== Try it ==
State how many lines of the records below contain the word "DEDDDNKDPKDLDLDLDDPDDQQRVARTTLRRAARLIRSGAGESDFGDLAVIPINSPAFQAALAELQR", giving the number and nothing else.

[Stored items from a collection]
###

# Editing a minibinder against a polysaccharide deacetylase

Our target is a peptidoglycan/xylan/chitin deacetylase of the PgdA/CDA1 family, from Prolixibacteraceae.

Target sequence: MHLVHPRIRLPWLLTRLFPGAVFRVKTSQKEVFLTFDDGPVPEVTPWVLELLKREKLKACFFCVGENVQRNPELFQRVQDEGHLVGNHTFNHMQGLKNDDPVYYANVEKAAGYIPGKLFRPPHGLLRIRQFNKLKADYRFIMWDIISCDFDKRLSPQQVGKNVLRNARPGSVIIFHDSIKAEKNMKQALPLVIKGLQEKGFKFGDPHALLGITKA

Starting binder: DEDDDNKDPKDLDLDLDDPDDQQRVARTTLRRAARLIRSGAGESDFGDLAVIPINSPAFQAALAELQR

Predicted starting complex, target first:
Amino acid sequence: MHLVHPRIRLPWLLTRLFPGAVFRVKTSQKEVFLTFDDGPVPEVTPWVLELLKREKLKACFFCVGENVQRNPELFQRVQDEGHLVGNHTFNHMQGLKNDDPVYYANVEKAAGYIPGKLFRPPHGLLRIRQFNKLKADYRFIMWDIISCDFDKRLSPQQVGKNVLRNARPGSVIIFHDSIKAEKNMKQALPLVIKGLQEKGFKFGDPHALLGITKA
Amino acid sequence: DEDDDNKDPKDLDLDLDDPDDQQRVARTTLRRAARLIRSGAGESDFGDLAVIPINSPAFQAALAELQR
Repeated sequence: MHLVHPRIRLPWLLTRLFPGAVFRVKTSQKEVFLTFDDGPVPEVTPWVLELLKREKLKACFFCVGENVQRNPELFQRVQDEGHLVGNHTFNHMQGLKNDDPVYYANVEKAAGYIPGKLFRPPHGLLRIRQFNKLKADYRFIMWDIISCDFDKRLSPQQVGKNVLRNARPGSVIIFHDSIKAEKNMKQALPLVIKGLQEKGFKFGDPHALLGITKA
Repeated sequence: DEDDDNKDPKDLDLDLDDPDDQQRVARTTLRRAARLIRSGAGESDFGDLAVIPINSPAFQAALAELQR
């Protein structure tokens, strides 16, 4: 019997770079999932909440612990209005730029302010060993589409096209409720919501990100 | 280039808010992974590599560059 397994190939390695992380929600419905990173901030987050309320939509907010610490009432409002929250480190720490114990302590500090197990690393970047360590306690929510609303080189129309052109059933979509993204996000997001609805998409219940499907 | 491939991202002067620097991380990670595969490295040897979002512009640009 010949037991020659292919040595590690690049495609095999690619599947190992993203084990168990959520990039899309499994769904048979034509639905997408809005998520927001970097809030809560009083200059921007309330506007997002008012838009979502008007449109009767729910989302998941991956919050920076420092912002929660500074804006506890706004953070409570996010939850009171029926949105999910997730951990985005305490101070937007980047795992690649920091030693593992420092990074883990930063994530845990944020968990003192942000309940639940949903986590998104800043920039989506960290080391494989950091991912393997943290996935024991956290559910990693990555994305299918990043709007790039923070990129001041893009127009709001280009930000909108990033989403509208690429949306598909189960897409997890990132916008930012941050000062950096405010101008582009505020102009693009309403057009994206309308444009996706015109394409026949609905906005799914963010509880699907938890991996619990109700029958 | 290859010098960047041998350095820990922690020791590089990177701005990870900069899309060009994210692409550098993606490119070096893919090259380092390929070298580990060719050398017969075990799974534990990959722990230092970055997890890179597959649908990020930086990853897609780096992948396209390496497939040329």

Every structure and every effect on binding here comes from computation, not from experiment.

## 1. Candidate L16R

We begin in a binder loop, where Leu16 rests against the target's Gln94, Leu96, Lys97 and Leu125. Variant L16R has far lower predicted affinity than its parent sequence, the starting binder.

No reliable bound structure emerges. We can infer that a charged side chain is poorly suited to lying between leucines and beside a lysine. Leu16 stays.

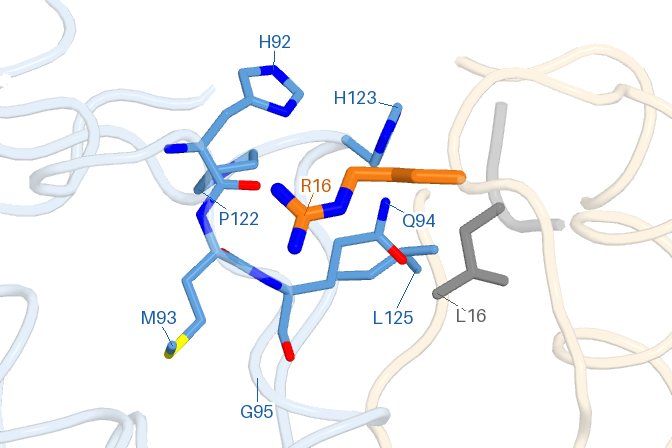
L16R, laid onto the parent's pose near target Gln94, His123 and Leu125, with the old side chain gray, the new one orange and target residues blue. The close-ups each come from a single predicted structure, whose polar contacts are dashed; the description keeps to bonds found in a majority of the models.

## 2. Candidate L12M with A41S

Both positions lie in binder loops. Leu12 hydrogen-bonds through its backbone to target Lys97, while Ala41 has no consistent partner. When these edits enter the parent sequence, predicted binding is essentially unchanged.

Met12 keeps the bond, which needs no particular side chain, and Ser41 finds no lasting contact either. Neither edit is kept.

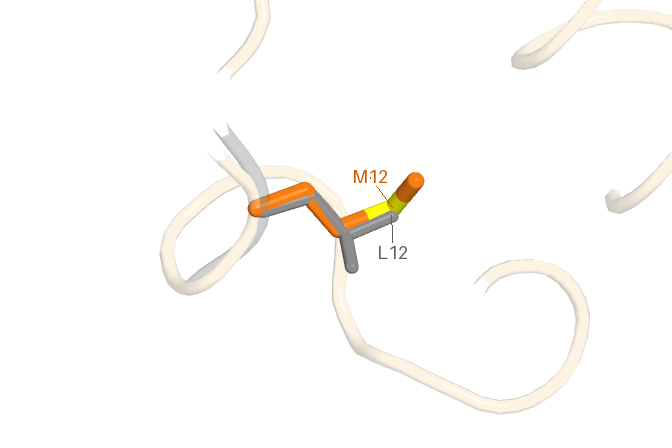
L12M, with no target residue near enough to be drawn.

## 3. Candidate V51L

###

== Solution to this exercise ==
3